Topic was automatically imported from the old Question2Answer platform.
Asked By
joh78-boys
Hello,
I am new to game development but have had prior experience with programs such as Processing and using games made with the software to change it up for practice on coding.
Currently, I am trying to make a game where the maps will have square tiles that are interactive, and the basic thing I need to resolve is making reproducible tiles where the player clicks on a specific tile(say the tile/sprite is black and all the others are white) and then when it clicks on another tile that is not the same as the one it clicked on(such as a tile that is white) it turns that tile black and the one that was previously black, white.

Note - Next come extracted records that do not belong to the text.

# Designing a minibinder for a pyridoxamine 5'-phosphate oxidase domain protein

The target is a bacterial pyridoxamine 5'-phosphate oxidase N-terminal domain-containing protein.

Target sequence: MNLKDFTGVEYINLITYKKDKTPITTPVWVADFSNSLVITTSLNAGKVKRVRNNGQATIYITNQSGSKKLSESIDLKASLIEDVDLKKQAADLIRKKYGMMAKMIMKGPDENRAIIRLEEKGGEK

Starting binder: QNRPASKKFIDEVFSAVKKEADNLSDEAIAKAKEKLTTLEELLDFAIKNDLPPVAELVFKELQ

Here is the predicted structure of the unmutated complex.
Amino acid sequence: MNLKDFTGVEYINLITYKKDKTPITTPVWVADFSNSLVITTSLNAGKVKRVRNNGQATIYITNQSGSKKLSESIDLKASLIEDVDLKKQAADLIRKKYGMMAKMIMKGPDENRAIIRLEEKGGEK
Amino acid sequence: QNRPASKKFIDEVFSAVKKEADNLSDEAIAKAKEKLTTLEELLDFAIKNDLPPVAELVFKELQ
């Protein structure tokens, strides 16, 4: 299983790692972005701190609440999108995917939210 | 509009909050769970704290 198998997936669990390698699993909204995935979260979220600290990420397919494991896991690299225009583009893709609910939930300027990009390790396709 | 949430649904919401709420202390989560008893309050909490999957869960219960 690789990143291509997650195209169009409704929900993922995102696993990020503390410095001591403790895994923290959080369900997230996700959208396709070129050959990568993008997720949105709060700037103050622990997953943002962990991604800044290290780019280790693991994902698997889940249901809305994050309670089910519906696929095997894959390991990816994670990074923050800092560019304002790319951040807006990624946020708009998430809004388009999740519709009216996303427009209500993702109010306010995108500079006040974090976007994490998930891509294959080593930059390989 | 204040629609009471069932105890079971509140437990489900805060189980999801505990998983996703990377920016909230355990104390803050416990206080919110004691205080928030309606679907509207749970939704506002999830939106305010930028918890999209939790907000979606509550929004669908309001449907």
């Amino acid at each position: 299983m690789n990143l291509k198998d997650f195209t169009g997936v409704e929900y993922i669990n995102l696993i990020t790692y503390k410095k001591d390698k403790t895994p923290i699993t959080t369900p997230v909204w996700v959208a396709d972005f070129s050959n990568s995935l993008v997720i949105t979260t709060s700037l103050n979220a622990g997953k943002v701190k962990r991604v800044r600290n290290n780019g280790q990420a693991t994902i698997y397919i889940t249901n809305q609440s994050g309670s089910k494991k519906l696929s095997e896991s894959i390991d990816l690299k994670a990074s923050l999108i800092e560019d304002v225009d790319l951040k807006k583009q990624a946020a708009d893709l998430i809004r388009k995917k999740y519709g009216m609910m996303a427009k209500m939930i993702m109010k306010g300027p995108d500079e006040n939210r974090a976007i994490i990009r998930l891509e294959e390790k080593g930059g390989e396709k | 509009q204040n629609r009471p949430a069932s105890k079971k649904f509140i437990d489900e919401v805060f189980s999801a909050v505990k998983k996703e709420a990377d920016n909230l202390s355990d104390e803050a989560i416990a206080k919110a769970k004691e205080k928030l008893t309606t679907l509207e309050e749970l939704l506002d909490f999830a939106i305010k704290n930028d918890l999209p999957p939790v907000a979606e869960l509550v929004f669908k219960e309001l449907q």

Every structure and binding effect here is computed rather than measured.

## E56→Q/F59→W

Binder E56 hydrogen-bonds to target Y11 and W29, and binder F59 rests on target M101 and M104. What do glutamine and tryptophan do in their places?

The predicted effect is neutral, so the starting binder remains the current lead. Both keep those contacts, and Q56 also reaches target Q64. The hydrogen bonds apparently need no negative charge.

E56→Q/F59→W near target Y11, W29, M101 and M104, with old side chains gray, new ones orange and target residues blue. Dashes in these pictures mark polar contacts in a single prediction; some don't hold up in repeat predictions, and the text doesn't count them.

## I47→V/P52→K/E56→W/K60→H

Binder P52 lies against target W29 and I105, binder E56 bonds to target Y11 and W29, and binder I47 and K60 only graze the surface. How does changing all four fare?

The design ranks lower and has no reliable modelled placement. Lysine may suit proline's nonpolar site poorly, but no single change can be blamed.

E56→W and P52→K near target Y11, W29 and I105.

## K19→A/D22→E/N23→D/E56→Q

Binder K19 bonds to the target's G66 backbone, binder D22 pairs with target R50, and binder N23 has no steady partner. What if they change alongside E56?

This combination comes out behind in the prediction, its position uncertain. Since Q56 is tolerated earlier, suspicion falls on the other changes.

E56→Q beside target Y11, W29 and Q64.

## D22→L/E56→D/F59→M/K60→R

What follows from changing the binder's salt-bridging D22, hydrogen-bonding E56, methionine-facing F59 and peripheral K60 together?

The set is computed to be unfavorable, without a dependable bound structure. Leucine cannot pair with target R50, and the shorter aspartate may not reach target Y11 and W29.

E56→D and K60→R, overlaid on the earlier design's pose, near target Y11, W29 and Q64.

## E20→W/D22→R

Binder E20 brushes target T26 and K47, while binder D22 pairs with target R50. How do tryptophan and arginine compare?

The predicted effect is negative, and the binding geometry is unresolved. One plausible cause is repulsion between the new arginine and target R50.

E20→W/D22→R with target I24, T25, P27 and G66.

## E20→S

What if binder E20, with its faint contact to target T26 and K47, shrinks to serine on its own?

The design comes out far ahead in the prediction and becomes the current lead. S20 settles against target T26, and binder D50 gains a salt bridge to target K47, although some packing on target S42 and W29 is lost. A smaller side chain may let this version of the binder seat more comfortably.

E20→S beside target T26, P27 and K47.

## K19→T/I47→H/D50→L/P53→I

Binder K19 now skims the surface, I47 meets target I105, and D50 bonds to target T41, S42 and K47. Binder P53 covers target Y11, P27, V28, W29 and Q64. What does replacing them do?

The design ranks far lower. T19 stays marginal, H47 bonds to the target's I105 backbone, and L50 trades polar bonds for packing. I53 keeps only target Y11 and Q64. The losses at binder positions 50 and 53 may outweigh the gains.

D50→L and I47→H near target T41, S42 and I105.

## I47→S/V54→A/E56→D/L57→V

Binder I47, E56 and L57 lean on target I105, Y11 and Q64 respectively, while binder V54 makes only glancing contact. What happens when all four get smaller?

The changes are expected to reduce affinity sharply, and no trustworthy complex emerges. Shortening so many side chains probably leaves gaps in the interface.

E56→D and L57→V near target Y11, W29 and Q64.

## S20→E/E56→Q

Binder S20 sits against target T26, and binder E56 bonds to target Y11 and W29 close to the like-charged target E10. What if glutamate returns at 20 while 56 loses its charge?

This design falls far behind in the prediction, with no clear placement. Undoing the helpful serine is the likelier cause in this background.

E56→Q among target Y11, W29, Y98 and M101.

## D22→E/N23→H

I also wanted to know if I could incorporate these properties into a tilemap so I can get that reproducible and easy placement property for the tiles on a scene.
You can modify tiles in a TileMap, but each tile doesn’t have more information than their ID. So if you want cells to change, you can set a different tile ID.
Here is an example of how you can interact:
extends Node
onready var _tilemap : TileMap = get_node("Tilemap")
func _input(event):
if event is InputEventMouseButton:
if event.button_index == BUTTON_LEFT:
if event.pressed:
# Get which tile is under the mouse
var mouse_pos = _tilemap.get_local_mouse_position()
var cell_pos = _tilemap.world_to_map(mouse_pos)
var tile_id = _tilemap.get_cellv(cell_pos)
var tile_name = _tilemap.tile_set.tile_get_name(tile_id)
# Do stuff according to the above
if tile_name == "white":
# For example, turn the tile into a black tile when clicked
var black_tile_id = _tilemap.tile_set.find_tile_by_name("black")
_tilemap.set_cellv(cell_pos, black_tile_id)
For more complex behavior, usually people go around that by overlaying actual nodes over their tilemap (sprites, particles…) or storing extra states in a dictionary indexed by tile position.